● **Exercise requirements**
From the records below, pull each line that has "which".

● **Information supplied**

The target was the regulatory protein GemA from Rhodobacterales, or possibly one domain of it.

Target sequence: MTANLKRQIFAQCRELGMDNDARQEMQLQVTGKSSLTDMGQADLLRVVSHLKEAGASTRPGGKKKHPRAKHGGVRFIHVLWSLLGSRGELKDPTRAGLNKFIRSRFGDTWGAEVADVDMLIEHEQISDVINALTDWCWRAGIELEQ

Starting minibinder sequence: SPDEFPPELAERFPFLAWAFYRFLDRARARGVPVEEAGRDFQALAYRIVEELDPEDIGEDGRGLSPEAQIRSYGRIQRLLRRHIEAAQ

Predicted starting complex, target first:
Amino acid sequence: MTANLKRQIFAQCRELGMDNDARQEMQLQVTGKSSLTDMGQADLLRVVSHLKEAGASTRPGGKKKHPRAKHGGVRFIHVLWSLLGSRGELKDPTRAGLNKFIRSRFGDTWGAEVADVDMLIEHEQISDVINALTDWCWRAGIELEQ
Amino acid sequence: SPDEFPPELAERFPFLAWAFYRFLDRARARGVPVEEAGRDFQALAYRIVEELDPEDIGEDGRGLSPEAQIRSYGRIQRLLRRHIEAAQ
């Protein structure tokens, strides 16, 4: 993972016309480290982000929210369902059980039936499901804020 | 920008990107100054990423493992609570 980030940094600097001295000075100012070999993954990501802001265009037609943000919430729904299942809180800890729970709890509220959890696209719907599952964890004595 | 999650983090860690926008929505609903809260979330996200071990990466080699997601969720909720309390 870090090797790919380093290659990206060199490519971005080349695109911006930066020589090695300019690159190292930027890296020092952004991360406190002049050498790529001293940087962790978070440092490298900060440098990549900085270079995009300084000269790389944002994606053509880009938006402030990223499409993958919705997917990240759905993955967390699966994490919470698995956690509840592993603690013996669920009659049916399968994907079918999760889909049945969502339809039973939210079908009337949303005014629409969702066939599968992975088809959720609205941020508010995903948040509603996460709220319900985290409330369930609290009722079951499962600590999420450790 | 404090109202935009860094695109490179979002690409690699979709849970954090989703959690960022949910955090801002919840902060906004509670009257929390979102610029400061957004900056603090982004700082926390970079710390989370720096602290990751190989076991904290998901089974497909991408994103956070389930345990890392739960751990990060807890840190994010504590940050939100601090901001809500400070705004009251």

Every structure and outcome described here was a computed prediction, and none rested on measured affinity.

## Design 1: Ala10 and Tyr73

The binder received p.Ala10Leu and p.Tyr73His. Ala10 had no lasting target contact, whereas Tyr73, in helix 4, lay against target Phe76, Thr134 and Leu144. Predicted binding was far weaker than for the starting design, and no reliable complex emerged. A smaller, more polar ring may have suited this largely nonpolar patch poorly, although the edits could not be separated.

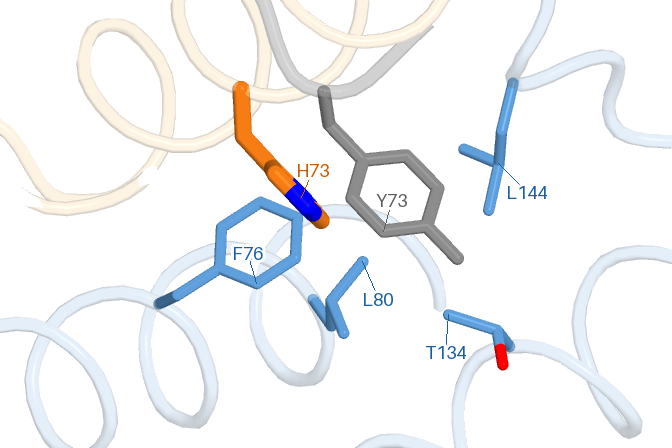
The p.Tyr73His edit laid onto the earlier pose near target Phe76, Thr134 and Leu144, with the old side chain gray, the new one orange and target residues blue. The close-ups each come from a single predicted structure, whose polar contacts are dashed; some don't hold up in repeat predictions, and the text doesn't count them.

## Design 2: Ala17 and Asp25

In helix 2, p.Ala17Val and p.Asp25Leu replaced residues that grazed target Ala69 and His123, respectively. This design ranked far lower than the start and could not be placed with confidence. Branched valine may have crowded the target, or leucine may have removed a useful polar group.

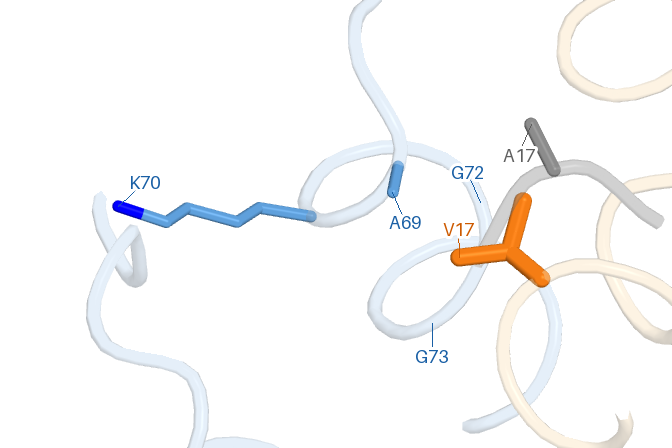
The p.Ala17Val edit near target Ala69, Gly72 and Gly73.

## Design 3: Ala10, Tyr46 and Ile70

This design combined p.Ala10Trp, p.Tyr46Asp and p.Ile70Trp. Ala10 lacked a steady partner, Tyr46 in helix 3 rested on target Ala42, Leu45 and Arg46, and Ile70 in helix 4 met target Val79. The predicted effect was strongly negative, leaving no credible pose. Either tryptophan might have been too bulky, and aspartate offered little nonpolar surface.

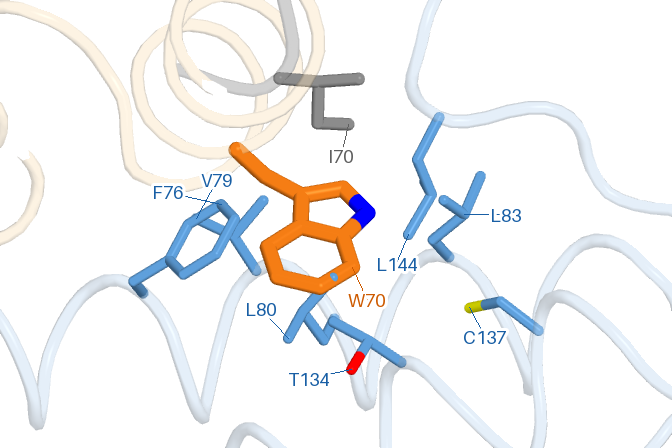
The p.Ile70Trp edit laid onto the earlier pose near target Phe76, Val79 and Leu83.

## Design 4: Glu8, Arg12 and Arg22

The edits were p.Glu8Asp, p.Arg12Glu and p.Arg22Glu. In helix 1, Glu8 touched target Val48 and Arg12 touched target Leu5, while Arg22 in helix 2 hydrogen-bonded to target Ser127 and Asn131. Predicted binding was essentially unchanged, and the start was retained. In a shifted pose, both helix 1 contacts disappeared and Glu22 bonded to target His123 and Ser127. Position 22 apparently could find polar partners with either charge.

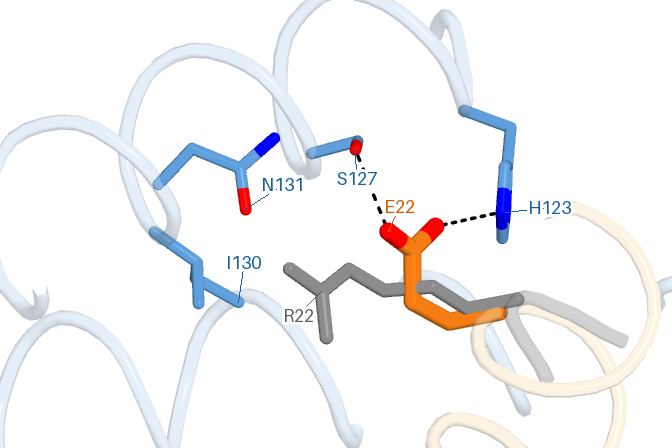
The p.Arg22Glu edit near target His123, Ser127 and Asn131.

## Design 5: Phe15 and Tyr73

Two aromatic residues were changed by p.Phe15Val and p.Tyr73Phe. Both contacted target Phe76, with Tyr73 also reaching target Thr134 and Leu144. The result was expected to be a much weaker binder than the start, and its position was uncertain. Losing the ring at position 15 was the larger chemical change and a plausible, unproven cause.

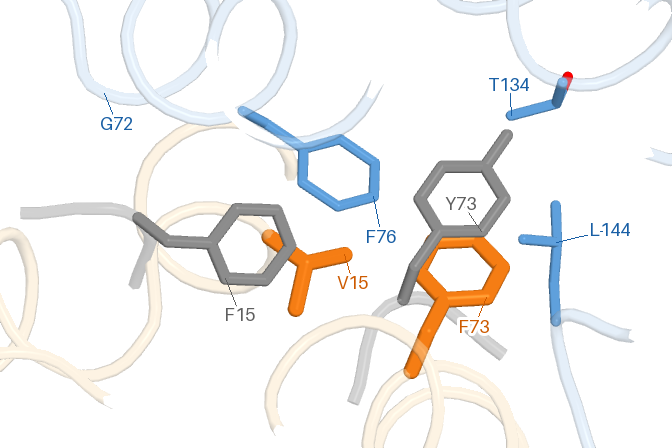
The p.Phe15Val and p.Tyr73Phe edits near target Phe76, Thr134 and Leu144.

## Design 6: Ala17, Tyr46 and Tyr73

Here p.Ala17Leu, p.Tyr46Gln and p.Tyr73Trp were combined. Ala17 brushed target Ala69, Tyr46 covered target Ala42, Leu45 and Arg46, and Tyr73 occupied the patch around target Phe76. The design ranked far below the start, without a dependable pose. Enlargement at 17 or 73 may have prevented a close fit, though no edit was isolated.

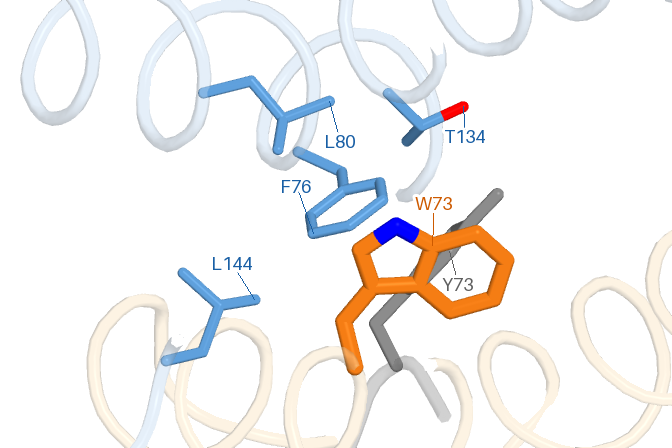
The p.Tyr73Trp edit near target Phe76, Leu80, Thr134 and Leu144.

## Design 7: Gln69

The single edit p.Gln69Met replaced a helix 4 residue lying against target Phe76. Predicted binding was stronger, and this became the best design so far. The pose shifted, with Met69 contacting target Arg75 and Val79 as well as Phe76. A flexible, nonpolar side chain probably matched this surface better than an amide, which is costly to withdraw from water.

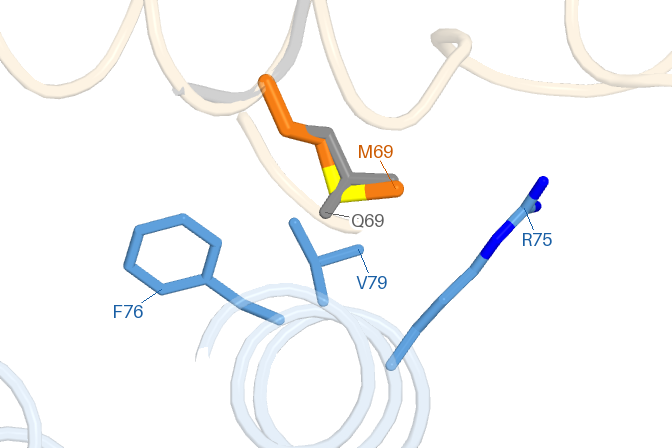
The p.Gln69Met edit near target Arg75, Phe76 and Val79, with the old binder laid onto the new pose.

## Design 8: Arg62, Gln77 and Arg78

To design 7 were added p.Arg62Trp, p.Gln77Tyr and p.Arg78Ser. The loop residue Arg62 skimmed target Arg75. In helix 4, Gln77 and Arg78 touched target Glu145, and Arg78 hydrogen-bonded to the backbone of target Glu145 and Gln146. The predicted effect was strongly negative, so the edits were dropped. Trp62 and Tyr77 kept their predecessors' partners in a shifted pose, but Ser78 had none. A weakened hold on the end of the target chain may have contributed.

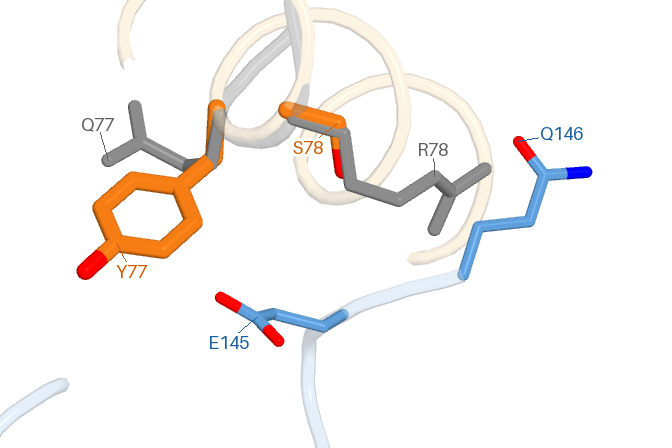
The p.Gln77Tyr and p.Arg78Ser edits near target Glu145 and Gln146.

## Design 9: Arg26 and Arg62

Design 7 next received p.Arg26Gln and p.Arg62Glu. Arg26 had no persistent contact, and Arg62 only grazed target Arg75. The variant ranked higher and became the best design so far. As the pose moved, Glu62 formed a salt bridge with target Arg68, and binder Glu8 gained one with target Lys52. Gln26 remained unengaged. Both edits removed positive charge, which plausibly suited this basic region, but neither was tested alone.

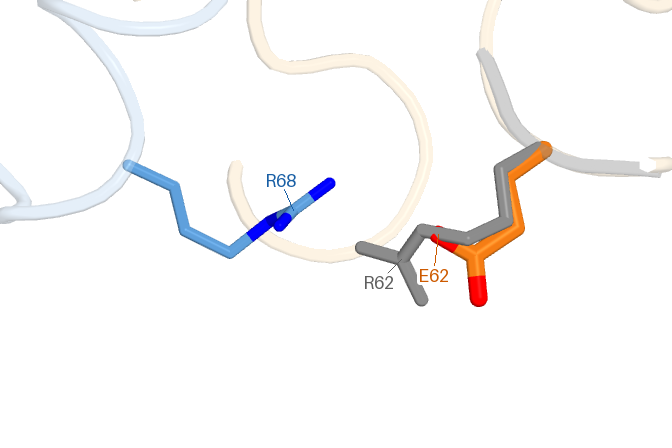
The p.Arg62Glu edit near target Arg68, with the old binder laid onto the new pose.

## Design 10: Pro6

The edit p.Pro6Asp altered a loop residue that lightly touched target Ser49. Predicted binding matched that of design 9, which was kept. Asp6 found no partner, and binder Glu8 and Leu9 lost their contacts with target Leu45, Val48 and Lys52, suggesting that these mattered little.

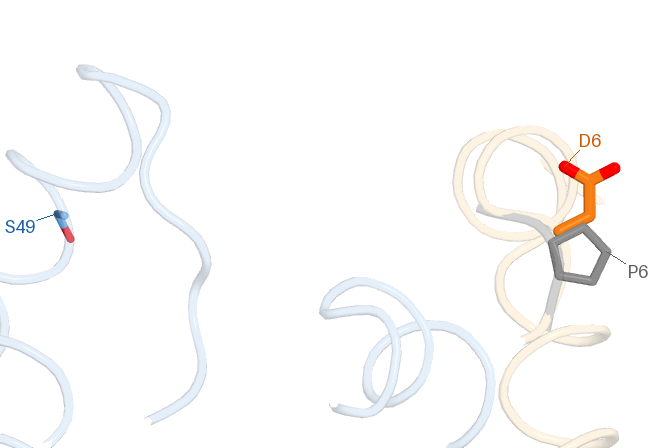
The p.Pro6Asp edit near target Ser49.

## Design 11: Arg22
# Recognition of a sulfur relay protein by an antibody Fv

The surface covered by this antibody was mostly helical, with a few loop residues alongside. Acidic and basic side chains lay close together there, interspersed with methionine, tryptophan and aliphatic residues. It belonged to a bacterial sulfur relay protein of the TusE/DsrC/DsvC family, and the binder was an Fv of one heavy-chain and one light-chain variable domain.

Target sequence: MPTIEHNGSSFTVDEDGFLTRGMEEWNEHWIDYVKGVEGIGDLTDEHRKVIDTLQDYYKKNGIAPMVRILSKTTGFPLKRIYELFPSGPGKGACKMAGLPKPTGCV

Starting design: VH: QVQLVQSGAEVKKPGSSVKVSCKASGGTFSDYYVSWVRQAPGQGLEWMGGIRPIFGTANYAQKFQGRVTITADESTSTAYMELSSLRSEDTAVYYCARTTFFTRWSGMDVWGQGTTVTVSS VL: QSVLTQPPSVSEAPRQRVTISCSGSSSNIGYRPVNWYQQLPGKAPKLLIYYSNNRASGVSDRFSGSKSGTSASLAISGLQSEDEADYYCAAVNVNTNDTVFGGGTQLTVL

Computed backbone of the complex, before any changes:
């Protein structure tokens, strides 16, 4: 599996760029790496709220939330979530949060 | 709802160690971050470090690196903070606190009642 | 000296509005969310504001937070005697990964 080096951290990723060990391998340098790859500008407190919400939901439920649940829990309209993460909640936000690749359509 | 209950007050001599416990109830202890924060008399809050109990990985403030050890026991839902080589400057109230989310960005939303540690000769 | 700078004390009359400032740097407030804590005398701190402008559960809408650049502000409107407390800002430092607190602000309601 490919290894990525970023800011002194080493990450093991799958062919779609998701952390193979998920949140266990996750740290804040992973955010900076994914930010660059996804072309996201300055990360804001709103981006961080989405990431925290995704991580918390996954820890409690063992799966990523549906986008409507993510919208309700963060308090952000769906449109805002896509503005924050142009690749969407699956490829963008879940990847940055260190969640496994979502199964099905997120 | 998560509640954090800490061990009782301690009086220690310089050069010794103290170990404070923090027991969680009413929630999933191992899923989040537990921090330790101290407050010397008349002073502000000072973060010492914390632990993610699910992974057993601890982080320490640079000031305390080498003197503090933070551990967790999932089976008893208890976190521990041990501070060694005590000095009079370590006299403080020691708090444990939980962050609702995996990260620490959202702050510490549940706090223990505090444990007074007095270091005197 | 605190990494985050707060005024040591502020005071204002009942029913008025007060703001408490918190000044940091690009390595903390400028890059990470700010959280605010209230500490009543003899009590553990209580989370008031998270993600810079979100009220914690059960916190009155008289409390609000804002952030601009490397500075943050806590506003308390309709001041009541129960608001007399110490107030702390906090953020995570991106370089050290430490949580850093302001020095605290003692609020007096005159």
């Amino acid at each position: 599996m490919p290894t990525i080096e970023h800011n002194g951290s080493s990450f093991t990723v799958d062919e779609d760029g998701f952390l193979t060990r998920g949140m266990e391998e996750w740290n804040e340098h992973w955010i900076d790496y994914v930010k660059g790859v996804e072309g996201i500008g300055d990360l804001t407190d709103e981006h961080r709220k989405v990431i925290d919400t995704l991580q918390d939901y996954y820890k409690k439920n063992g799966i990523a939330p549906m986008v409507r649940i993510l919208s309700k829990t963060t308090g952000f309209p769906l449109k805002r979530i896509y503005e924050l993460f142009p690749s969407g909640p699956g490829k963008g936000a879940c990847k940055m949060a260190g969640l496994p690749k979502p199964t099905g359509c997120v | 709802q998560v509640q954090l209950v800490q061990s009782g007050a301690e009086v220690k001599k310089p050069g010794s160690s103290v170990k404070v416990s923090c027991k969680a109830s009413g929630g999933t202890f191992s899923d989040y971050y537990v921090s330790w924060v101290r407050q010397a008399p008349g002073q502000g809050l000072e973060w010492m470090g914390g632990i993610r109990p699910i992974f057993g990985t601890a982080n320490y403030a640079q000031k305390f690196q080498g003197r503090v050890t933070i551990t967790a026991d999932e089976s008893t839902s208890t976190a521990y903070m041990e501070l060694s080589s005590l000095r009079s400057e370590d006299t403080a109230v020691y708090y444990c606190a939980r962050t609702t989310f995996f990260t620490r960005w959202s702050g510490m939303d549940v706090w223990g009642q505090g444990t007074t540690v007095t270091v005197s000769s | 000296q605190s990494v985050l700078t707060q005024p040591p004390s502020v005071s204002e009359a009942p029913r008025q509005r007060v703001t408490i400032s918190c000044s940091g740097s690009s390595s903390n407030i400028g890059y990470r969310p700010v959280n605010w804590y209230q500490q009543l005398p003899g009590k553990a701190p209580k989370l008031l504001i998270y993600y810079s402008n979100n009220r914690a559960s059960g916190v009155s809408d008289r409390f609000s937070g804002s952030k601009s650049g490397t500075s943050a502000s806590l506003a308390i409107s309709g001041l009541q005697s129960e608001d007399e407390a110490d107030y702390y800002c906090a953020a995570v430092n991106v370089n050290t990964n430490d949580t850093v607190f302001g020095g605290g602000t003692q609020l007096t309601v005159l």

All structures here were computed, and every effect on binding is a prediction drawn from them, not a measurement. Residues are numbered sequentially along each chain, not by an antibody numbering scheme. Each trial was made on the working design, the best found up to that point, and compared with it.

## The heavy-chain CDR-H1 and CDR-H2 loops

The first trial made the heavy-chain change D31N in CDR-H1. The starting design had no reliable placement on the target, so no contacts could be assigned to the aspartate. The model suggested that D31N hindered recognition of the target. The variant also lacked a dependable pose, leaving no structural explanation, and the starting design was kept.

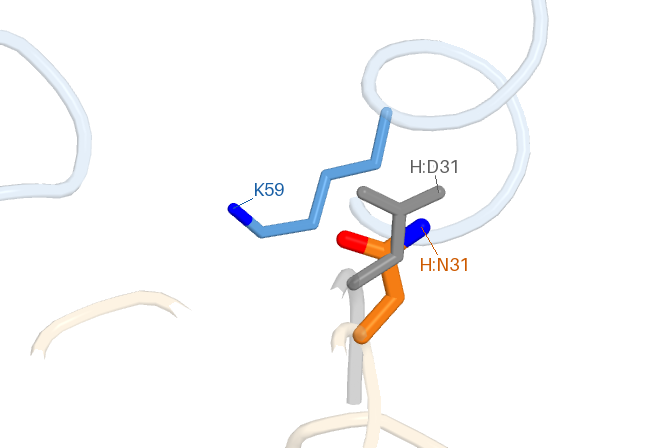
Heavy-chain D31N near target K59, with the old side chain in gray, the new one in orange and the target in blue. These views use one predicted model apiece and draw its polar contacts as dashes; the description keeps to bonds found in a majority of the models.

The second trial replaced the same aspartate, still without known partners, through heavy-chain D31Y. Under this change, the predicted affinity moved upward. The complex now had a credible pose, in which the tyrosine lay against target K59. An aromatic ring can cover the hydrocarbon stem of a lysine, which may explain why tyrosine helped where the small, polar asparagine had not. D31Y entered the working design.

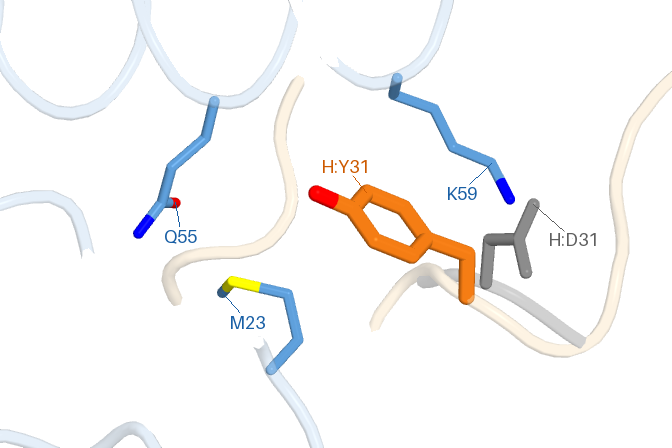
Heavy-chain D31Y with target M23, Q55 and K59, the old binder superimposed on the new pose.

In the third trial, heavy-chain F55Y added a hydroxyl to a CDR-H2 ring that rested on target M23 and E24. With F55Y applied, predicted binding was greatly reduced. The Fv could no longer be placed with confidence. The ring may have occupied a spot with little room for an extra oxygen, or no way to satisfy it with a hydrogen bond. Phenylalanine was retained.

● **Task result**
The single edit p.Gln69Met replaced a helix 4 residue lying against target Phe76. Predicted binding was stronger, and this became the best design so far. The pose shifted, with Met69 contacting target Arg75 and Val79 as well as Phe76. A flexible, nonpolar side chain probably matched this surface better than an amide, which is costly to withdraw from water.
Design 7 next received p.Arg26Gln and p.Arg62Glu. Arg26 had no persistent contact, and Arg62 only grazed target Arg75. The variant ranked higher and became the best design so far. As the pose moved, Glu62 formed a salt bridge with target Arg68, and binder Glu8 gained one with target Lys52. Gln26 remained unengaged. Both edits removed positive charge, which plausibly suited this basic region, but neither was tested alone.
The edit p.Pro6Asp altered a loop residue that lightly touched target Ser49. Predicted binding matched that of design 9, which was kept. Asp6 found no partner, and binder Glu8 and Leu9 lost their contacts with target Leu45, Val48 and Lys52, suggesting that these mattered little.
The second trial replaced the same aspartate, still without known partners, through heavy-chain D31Y. Under this change, the predicted affinity moved upward. The complex now had a credible pose, in which the tyrosine lay against target K59. An aromatic ring can cover the hydrocarbon stem of a lysine, which may explain why tyrosine helped where the small, polar asparagine had not. D31Y entered the working design.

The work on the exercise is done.